### TASK DESCRIPTION:
Write out the lines below exactly, beginning at the one with "Y58K among target I10, L11 and P30." and stopping after the one with "A25K beside target P30, T31 and F76."; the pictures are not copied.

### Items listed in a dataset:
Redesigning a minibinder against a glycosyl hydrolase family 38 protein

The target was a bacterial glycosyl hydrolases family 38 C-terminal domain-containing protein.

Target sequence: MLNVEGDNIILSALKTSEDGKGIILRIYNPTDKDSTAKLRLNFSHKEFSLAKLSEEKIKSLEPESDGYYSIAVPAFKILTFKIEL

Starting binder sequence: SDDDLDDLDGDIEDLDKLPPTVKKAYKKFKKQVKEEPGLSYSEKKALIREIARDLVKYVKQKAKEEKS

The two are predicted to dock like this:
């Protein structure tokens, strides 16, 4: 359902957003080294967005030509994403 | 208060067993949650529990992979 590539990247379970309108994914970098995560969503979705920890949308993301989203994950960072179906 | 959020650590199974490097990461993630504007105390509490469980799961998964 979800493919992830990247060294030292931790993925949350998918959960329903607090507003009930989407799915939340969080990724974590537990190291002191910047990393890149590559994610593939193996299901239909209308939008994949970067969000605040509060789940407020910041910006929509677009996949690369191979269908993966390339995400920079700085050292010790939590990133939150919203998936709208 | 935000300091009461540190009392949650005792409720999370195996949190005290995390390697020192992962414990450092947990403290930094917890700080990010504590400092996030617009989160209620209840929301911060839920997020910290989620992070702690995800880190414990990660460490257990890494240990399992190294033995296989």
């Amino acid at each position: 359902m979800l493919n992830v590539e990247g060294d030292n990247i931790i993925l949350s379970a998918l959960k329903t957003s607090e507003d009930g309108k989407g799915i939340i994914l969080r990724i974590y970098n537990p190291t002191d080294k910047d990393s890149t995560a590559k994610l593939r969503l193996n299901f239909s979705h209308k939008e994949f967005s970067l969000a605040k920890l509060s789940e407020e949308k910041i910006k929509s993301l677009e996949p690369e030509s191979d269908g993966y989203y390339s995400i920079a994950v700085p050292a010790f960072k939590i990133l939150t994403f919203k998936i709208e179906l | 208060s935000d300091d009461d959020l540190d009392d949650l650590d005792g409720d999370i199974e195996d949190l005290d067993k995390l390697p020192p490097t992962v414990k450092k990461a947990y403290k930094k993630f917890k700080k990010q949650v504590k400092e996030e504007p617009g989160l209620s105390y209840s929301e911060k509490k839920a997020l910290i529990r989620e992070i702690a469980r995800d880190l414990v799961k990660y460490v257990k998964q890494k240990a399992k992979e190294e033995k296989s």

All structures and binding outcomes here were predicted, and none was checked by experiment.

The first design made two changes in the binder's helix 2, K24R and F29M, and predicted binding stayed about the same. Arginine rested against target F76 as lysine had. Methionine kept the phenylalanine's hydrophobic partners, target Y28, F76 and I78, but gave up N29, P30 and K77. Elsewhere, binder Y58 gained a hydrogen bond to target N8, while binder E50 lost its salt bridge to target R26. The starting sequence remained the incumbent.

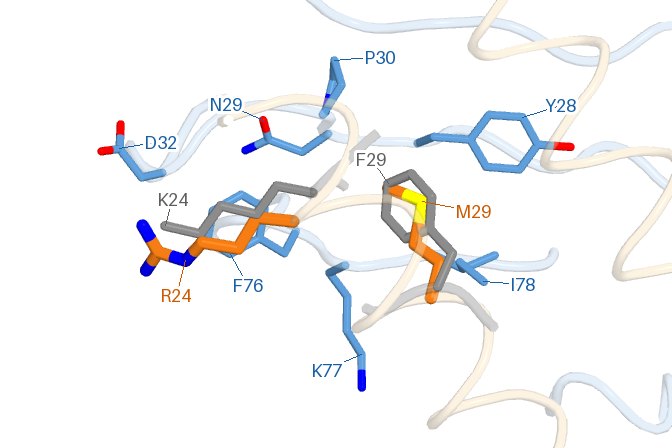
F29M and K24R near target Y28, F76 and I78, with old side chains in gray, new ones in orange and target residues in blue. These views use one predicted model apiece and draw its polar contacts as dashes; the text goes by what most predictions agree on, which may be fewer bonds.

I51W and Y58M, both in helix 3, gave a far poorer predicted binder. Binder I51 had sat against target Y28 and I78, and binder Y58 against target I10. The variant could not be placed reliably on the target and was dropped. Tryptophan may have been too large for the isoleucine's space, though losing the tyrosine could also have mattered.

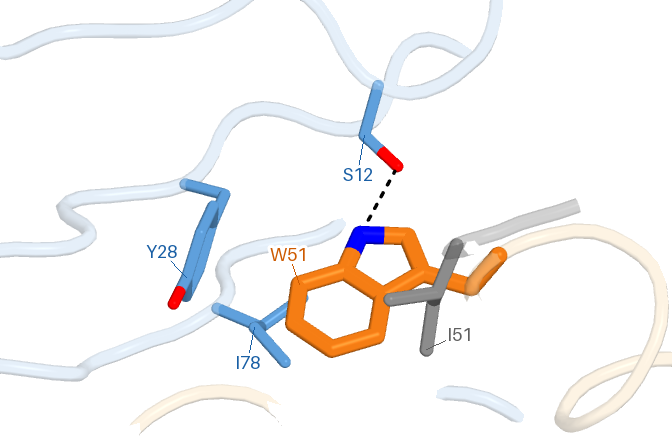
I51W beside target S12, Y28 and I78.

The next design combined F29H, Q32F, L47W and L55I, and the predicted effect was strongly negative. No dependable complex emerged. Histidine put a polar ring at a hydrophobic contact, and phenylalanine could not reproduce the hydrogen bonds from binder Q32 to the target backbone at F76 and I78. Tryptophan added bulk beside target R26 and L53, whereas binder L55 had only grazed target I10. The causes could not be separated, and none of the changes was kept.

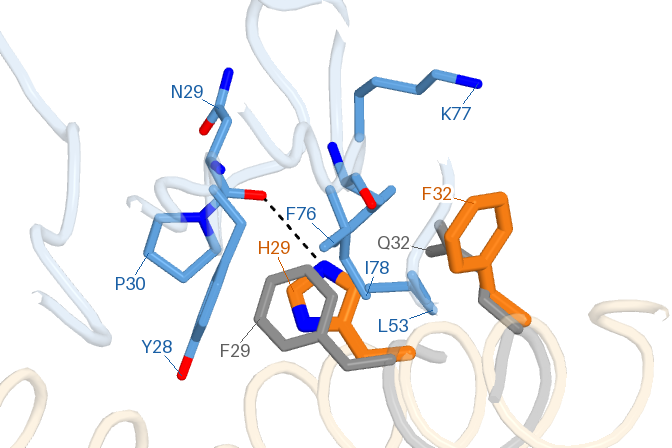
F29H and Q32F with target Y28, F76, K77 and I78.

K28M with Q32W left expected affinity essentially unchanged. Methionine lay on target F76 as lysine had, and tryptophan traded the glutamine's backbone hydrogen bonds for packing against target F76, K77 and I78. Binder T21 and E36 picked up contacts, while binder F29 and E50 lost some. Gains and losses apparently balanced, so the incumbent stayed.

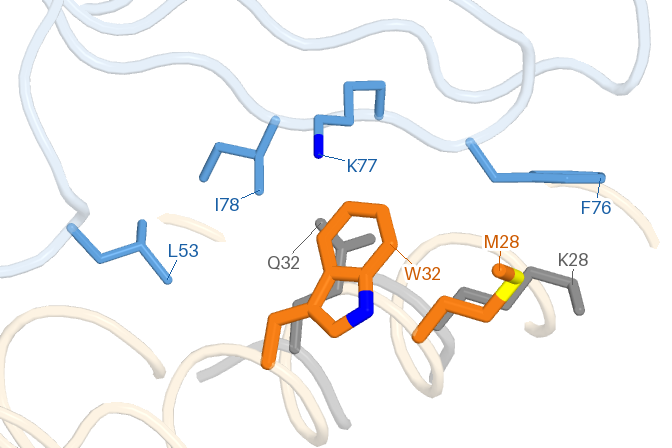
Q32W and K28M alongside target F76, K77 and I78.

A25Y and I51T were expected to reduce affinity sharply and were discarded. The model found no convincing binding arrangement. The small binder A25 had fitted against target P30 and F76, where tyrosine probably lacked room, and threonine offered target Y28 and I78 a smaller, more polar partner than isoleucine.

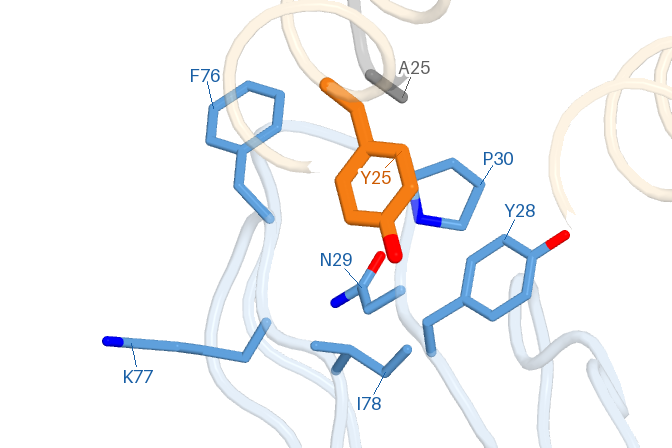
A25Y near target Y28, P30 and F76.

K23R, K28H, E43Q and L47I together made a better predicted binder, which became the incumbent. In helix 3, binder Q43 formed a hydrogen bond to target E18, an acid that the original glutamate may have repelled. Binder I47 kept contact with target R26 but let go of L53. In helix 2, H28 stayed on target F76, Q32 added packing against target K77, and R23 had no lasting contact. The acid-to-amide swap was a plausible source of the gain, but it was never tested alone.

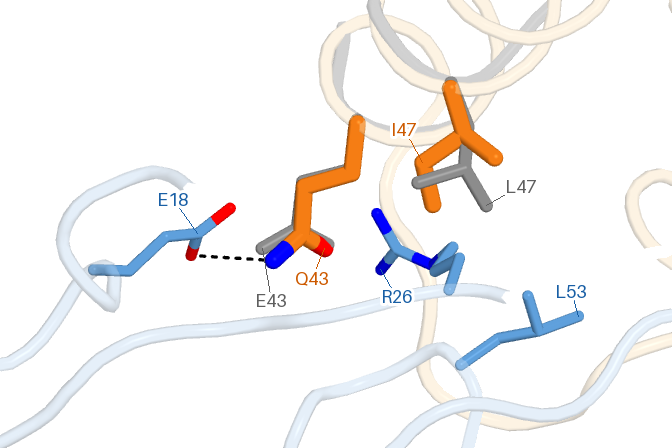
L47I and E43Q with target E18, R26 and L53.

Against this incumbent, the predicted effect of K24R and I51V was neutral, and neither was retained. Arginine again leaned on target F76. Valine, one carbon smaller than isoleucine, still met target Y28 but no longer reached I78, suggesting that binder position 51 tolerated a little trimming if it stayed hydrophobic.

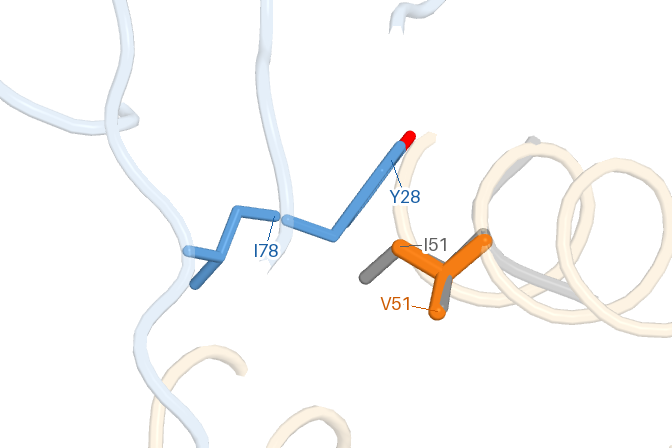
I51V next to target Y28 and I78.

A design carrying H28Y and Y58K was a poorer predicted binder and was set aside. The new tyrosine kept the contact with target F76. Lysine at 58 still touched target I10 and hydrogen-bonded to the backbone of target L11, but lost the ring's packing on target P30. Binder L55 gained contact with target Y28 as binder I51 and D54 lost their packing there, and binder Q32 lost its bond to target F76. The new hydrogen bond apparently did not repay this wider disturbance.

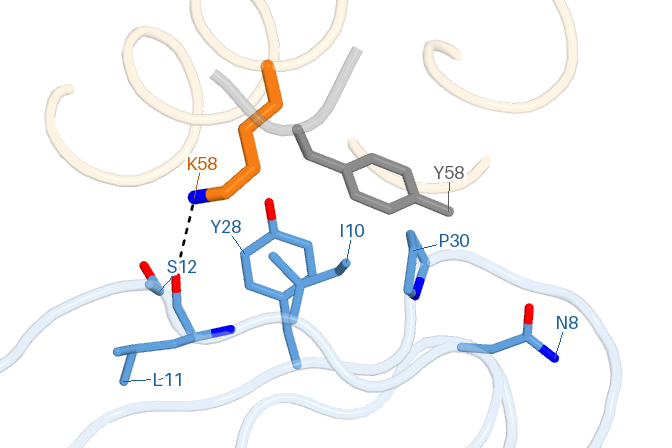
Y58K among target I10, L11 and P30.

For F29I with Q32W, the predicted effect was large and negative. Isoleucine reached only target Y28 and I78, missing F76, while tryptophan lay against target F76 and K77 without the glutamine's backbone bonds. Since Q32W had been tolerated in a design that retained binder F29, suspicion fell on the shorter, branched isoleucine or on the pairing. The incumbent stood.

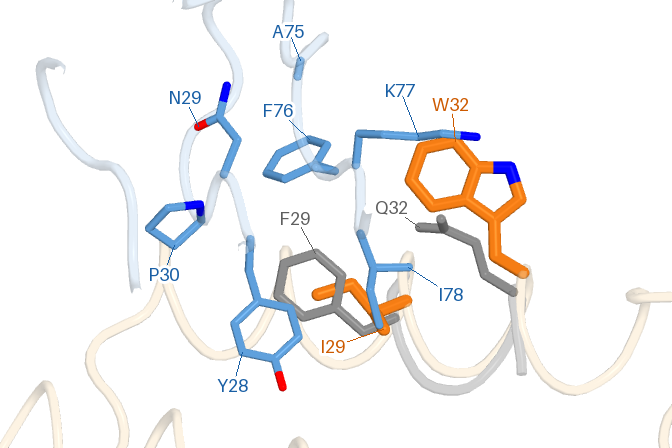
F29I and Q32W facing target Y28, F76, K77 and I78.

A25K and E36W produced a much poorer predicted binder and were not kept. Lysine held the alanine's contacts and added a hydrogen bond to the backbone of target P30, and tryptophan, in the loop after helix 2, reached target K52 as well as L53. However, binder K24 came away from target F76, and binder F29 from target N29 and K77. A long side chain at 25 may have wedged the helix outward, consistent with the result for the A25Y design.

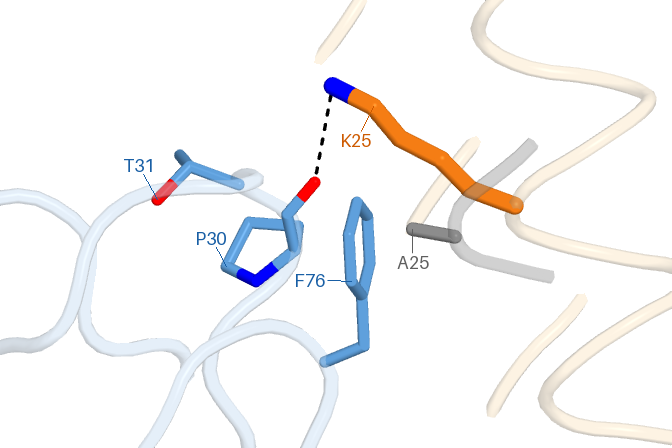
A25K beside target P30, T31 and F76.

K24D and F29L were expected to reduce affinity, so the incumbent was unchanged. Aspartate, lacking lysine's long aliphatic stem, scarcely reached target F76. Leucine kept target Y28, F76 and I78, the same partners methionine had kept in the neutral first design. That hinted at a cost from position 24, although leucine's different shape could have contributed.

### RESPONSE BELOW:
Y58K among target I10, L11 and P30.

For F29I with Q32W, the predicted effect was large and negative. Isoleucine reached only target Y28 and I78, missing F76, while tryptophan lay against target F76 and K77 without the glutamine's backbone bonds. Since Q32W had been tolerated in a design that retained binder F29, suspicion fell on the shorter, branched isoleucine or on the pairing. The incumbent stood.

F29I and Q32W facing target Y28, F76, K77 and I78.

A25K and E36W produced a much poorer predicted binder and were not kept. Lysine held the alanine's contacts and added a hydrogen bond to the backbone of target P30, and tryptophan, in the loop after helix 2, reached target K52 as well as L53. However, binder K24 came away from target F76, and binder F29 from target N29 and K77. A long side chain at 25 may have wedged the helix outward, consistent with the result for the A25Y design.

A25K beside target P30, T31 and F76.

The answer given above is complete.